**Problem statement**. Everything in the data below is left aside except the lines from the one containing "The substitution p.Lys22Phe, with" through the one containing "With the old contacts"; repeat those exactly.

**Data for this exercise**.
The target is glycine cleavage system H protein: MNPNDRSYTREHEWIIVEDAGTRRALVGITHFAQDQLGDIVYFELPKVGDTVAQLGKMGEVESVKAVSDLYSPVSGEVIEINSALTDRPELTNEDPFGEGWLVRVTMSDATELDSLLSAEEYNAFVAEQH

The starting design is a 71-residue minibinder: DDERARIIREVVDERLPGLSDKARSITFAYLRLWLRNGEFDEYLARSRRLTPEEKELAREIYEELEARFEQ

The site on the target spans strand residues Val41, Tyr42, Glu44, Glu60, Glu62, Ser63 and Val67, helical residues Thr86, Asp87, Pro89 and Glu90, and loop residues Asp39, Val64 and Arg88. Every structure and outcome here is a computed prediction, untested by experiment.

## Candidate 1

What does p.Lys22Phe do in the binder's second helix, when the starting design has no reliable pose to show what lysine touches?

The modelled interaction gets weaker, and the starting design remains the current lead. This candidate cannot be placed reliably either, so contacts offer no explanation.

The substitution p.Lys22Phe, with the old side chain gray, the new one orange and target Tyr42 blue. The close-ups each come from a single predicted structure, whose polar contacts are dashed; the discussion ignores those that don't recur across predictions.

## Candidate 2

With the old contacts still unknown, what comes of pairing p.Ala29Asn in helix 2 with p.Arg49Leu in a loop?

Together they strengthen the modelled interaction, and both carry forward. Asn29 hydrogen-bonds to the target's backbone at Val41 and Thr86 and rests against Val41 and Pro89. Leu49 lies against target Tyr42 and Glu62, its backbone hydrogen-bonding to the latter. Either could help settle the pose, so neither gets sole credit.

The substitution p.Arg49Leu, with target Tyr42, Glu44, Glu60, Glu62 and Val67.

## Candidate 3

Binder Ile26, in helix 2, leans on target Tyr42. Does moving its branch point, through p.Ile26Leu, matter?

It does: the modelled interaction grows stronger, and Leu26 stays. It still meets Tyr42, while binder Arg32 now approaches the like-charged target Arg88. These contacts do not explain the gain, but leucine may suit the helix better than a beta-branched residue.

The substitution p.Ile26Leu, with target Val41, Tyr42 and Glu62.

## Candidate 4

**Solution to the exercise**.
The substitution p.Lys22Phe, with the old side chain gray, the new one orange and target Tyr42 blue. The close-ups each come from a single predicted structure, whose polar contacts are dashed; the discussion ignores those that don't recur across predictions.

## Candidate 2

With the old contacts still unknown, what comes of pairing p.Ala29Asn in helix 2 with p.Arg49Leu in a loop?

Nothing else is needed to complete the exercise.